FIG. 14 is a schematic configuration diagram of a conventionally proposed cleaning device.

[Explanation of symbols]

 1 Furnace Wall 2 Heat Transfer Tube Group 3 Cavity 4 Sound Wave Generator 5 Speaker 6 Resonance Tube 7 Resonance Mode 8 Monitoring Camera 9a, 9b Oscillator 10a, 10b Power Amplifier 11 CCD Camera 12 Sight Plate 13 Image Processor 14 Monitor TV 15 Frequency Control 16 Laser source 17 Optical sensor G Combustion gas

 ─────────────────────────────────────────────────── ─── Continuation of the front page (72) Inventor Koujiro Yamada 3-36 Takaracho, Kure City, Hiroshima Prefecture Babkotuku Hitachi Ltd. Kure Laboratory

Claims (4)

[Claims] 1. A sound wave generator is installed in a cavity formed between a tube group and an adjacent tube group, and a sound wave emitted from the sound wave generator sets the cavity to a resonance mode to produce a tube.
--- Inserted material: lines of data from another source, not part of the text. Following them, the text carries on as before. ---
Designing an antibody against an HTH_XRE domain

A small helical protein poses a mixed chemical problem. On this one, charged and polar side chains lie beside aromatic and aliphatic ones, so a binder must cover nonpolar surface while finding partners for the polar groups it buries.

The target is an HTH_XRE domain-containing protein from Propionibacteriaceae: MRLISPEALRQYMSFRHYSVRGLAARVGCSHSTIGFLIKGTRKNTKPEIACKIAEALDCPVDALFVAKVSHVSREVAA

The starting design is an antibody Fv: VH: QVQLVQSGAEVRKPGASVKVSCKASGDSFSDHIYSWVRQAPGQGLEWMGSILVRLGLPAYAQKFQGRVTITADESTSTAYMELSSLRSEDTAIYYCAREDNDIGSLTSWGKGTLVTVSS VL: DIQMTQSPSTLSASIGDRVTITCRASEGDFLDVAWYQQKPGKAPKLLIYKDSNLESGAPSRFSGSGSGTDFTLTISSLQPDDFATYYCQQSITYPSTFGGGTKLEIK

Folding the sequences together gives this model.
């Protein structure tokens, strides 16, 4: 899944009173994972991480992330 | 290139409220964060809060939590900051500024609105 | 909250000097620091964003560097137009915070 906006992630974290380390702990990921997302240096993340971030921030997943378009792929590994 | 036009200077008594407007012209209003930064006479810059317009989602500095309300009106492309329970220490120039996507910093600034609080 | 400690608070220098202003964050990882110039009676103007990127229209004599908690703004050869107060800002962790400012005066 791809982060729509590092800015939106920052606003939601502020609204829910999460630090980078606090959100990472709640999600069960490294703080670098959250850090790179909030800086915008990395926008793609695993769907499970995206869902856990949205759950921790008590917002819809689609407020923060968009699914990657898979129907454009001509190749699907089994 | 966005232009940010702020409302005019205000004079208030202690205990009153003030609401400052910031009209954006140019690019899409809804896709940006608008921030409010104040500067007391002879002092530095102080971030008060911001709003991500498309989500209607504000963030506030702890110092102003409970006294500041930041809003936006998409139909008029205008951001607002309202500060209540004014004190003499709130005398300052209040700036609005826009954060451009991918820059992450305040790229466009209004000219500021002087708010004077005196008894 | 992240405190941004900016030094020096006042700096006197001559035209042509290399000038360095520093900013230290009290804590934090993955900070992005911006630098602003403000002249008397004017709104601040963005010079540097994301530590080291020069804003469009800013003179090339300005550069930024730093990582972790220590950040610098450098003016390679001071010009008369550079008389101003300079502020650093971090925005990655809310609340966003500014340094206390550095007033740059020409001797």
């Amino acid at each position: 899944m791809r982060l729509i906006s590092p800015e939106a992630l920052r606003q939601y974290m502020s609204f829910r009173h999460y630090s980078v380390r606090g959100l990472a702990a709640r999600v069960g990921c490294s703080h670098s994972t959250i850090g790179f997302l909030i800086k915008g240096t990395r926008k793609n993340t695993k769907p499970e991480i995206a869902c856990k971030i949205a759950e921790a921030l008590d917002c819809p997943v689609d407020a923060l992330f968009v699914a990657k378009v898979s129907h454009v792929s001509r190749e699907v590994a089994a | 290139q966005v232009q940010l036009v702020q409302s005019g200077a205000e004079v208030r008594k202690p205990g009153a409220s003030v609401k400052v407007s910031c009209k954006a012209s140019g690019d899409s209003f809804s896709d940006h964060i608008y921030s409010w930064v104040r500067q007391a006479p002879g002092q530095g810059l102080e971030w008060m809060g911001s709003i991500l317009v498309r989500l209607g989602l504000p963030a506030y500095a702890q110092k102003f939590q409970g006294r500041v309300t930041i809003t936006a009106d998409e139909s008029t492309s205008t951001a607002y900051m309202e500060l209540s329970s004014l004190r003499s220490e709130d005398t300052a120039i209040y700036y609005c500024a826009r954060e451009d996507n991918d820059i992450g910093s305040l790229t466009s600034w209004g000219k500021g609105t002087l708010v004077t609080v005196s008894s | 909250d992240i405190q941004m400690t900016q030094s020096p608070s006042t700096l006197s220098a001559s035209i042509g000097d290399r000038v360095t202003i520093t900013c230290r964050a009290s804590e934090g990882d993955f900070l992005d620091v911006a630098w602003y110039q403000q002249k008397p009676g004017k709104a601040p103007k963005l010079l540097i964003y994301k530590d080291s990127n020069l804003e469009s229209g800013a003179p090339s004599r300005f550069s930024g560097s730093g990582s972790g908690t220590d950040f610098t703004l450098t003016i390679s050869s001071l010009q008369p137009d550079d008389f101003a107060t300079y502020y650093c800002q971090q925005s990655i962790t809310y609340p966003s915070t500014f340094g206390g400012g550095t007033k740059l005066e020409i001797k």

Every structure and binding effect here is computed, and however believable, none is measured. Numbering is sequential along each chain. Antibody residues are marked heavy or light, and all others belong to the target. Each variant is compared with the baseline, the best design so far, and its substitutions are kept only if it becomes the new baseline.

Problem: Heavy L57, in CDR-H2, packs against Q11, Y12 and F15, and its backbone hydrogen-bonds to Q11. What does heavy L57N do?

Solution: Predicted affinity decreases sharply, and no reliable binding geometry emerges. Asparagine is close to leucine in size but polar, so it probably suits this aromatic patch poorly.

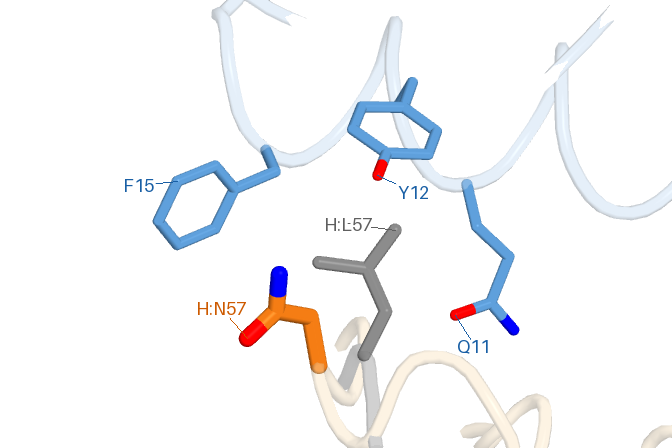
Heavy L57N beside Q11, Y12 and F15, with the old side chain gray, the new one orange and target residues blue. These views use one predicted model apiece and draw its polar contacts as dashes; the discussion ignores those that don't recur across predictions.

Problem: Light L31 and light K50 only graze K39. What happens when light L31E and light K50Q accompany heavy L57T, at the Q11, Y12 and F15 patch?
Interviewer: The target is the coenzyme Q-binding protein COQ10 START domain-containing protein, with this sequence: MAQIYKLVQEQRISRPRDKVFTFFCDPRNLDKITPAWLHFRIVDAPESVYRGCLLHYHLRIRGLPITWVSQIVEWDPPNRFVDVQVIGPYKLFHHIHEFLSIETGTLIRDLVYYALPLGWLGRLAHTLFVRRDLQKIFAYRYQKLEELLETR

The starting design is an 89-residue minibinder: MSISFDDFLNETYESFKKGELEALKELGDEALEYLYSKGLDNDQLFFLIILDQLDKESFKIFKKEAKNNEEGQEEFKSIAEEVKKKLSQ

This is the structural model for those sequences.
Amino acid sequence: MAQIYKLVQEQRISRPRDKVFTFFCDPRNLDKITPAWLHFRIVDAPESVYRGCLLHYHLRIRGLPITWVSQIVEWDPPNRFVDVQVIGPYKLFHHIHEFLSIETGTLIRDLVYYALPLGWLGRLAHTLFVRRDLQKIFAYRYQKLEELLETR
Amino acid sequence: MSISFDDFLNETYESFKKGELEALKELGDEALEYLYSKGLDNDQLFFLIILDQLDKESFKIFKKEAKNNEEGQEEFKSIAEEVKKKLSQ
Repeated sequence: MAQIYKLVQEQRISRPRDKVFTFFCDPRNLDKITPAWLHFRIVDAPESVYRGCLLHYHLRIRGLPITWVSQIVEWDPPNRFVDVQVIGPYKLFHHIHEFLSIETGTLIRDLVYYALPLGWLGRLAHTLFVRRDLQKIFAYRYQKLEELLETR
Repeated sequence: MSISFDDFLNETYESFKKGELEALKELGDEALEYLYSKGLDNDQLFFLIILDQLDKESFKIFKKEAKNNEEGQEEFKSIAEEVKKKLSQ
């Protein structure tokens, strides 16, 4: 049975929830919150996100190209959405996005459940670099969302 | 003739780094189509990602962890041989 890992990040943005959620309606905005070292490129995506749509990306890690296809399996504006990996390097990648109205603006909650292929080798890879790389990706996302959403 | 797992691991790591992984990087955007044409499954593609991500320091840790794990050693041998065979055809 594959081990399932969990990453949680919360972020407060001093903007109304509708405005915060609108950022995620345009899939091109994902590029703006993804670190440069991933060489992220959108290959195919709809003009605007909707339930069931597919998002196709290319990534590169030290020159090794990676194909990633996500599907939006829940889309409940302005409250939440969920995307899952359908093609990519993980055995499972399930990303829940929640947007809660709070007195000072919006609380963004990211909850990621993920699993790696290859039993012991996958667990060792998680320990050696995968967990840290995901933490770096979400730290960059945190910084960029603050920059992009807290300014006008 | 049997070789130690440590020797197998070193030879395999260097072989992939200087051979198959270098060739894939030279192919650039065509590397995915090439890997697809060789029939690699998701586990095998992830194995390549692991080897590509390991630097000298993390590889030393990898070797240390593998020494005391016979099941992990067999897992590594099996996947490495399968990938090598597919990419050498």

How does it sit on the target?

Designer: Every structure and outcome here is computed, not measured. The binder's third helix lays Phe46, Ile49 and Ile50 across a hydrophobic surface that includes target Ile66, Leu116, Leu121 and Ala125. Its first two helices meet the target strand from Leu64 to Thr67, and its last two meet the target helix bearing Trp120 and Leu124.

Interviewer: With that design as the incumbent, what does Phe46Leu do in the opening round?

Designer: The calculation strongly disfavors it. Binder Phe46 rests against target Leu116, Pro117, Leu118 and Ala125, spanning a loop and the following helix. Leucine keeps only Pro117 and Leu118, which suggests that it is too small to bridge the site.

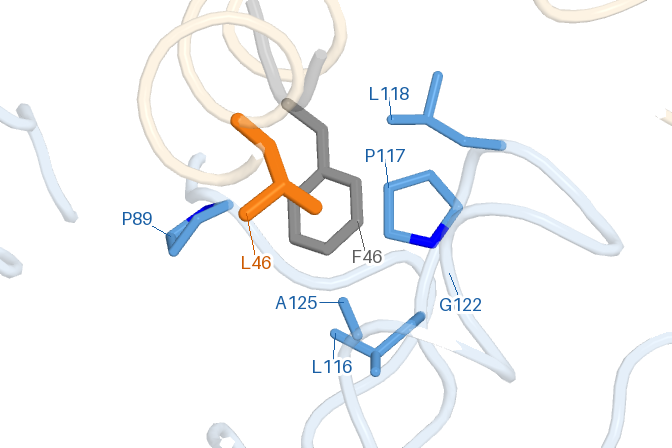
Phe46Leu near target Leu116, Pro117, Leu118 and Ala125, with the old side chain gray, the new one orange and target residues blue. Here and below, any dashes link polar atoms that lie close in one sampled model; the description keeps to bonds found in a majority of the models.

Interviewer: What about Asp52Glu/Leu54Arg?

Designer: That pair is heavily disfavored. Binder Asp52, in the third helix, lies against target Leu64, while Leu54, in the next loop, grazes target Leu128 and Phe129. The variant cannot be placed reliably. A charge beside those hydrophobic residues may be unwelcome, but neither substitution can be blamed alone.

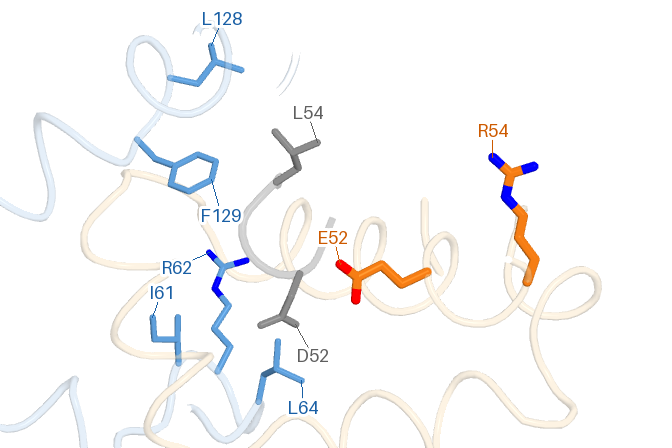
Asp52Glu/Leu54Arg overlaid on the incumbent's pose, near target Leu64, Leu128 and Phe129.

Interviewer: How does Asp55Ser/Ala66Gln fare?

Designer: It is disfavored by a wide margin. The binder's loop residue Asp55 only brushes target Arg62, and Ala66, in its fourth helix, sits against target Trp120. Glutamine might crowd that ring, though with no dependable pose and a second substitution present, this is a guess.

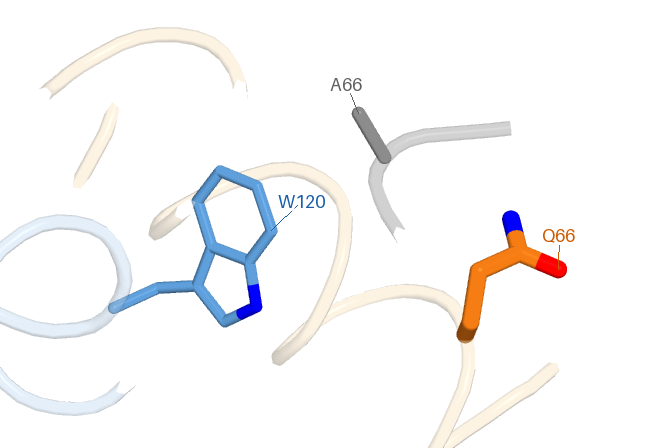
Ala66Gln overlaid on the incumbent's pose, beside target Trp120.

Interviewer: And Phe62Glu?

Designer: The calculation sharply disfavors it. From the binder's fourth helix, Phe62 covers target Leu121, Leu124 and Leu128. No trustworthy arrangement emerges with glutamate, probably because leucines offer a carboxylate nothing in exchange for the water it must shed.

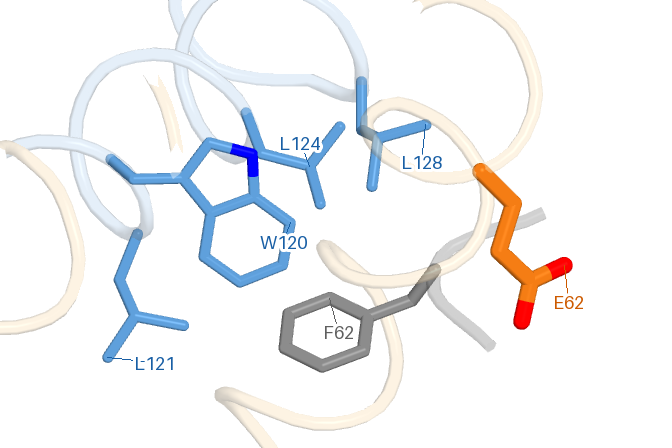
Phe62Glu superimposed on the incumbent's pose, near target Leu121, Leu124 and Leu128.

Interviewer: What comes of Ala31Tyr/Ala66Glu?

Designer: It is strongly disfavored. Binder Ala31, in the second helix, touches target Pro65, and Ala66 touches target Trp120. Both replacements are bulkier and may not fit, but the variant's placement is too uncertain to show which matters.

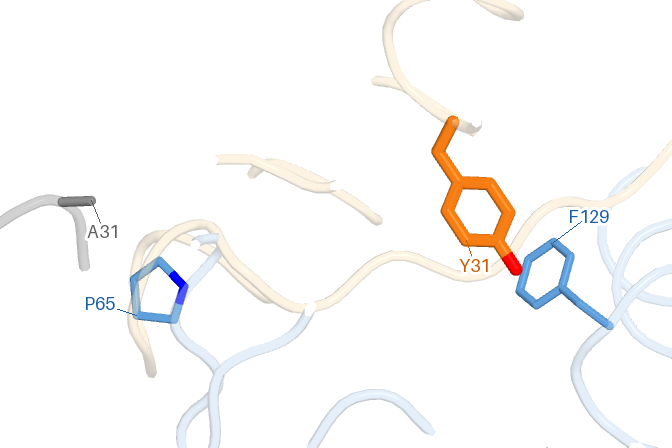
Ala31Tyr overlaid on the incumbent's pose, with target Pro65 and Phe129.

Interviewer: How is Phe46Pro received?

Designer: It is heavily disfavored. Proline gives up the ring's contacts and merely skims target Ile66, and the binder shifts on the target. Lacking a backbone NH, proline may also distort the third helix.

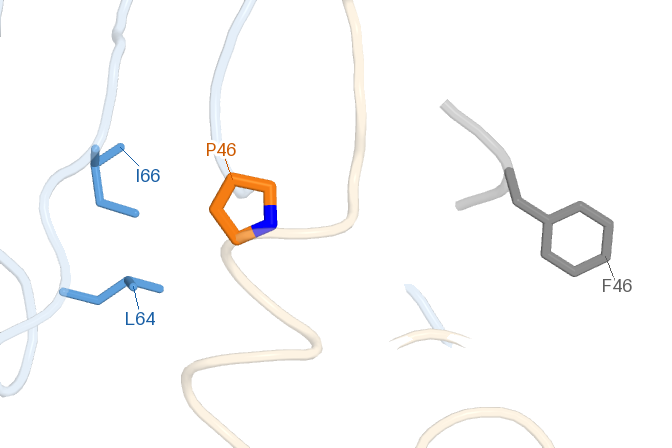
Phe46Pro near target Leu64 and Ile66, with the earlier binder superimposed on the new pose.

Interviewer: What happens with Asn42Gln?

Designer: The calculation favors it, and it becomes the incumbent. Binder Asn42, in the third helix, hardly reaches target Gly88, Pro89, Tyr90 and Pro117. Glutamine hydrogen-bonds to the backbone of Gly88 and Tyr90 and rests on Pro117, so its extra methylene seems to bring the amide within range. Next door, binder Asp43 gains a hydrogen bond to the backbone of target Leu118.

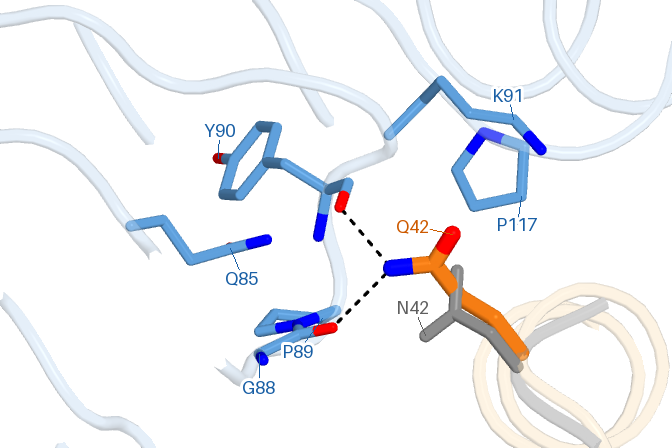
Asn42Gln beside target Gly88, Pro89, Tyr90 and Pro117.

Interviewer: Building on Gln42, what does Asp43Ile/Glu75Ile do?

A pipe body cleaning device, which removes dusts attached to the body. 2. The frequency according to claim 1, wherein a frequency of a sound wave emitted from the sound wave generator is changeable, and a detection means for detecting whether or not the cavity is in a resonance mode is provided, and the detection is performed. A tubular body cleaning device configured to adjust the frequency of the sound wave generator in a frequency range in which the resonance mode of the cavity is detected by the means. 3. The tube body cleaning device according to claim 1, wherein the position of the antinode of the resonance waveform formed in the cavity is adjustable. 4. The heat transfer tube group is arranged at a predetermined interval along the flow direction of the combustion gas, and a sound wave generator is installed in a cavity formed between the heat transfer tube group and an adjacent heat transfer tube group. Then
A boiler apparatus for removing combustion ash adhering to a tube body by causing a cavity portion including the heat transfer tube group to be in a resonance mode by a sound wave emitted from the sound wave generator.